Głodni Wiedzy

Informacje o Polsce. Wybierz tematy, o których chcesz dowiedzieć się więcej

Fabian de Arsak, pielęgniarka reklamowa w Polsce, „Niektóre kobiety widziały, jak ich mężowie umierają na ich oczach”

Fabian de Arsak, pielęgniarka reklamowa w Polsce, „Niektóre kobiety widziały, jak ich mężowie umierają na ich oczach”

Postanowiła poświęcić swoje życie innym. Pod nieobecność Fabiana d’Arzaca Bennutiera ta pielęgniarka będzie spędzać więcej czasu na drugim końcu świata w pracy humanitarnej. To też minęło czterdzieści lat. Po Bangladeszu, Iraku, Indiach czy Egipcie, 20 marca 72-letni Audoise dołączył do Przemyśla w Polsce, aby pomóc w obozach dla uchodźców.

Niedługo będziesz w Polsce na trzy tygodnie, w Presmis, z uchodźcami…

Od ponad 40 lat prowadzę działalność humanitarną na całym świecie. To była część mojego życia. Jestem taki. Bangladesz – 14 razy – miałem okazję pojechać do takich krajów jak Egipt, Irak, Indie, Madagaskar. Oto przybyłem, aby dołączyć do francusko-izraelskiej organizacji pozarządowej Rescue Without Borders (SSF). Ma namiot w obozie Medyka, największym przejściu granicznym na granicy z Ukrainą. To pierwszy namiot, do którego uchodźcy trafiają na teren Polski. Pozostają tam kilka godzin, czas odzyskać przytomność, wykonać telefon przed wejściem do autobusu do obozu Przemyśla lub Korczowej.

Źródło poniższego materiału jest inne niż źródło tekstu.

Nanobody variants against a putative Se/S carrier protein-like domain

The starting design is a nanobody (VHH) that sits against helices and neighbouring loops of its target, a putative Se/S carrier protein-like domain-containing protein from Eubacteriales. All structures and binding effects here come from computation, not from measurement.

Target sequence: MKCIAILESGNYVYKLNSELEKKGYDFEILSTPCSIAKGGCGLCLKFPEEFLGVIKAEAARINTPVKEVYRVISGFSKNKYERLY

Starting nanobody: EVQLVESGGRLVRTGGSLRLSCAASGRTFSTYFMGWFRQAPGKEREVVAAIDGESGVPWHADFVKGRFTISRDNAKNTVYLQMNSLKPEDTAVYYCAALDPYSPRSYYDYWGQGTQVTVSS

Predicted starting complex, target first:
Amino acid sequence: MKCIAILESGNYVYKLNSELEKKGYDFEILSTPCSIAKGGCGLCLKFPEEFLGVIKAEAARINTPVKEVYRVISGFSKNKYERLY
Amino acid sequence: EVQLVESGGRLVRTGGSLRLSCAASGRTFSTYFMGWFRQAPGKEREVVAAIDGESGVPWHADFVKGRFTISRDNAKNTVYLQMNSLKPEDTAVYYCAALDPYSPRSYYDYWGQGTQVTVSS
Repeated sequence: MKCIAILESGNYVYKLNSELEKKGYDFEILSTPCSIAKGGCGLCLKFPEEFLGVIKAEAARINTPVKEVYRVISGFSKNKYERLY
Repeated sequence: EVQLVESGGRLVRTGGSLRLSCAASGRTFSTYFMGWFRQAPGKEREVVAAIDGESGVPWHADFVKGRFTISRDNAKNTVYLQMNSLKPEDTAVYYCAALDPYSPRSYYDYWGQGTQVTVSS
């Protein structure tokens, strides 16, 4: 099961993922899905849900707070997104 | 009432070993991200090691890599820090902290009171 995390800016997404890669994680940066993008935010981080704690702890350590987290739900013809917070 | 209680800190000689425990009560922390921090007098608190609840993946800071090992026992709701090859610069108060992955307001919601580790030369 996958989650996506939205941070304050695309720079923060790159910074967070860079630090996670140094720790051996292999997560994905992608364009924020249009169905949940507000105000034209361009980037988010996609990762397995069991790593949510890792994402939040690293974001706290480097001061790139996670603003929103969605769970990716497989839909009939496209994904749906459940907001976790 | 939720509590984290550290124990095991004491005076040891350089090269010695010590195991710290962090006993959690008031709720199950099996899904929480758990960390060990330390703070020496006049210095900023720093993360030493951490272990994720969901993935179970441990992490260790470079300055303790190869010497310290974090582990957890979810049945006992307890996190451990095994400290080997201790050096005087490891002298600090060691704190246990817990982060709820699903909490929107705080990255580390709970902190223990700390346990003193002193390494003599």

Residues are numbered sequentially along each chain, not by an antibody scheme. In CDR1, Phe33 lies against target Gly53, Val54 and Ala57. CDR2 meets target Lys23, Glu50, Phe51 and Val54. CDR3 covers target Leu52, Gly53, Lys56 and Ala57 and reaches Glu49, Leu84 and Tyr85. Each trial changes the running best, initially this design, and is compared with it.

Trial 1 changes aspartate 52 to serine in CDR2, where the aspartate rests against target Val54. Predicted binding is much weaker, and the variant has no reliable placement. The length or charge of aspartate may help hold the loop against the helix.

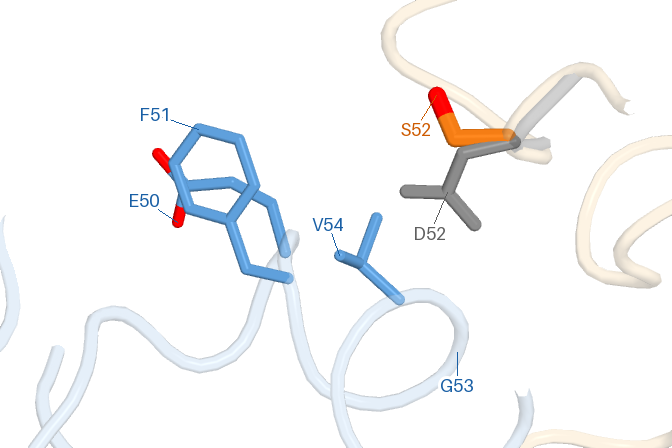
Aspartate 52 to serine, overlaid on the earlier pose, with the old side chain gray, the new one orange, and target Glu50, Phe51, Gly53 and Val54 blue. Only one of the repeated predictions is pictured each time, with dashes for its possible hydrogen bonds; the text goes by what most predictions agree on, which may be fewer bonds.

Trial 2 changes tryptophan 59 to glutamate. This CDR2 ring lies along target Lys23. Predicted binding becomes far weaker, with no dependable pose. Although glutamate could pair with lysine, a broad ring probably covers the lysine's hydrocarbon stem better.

Cała reszta mieści się w walizce

Byłem bardzo szybki, kiedy przyjechałem. Od razu zorientowałem się, że są lekarze, ale nie pielęgniarki. Tak więc wykonywałem pracę bardzo szybko. Bardzo męczyłem ludzi w totalnej nędzy. Niektórzy z nich ukończyli podróż w ciągu dwóch do trzech tygodni. Ludzie z Q, z Mariupola. Głównie kobiety i ich dzieci, które przyszły z niepewnością, co po sobie pozostawiły. Czyli ich dom bombardowania, ich mąż w wojsku. Niektórzy widzieli, jak ich mężowie umierają na ich oczach… Na pierwszy rzut oka spotkałem bardzo silne kobiety, które nie wyrażały swojego żalu. Stopniowo, za pośrednictwem tłumaczy tłumaczyli nam, że stracili wszystko, a reszta jest w walizce.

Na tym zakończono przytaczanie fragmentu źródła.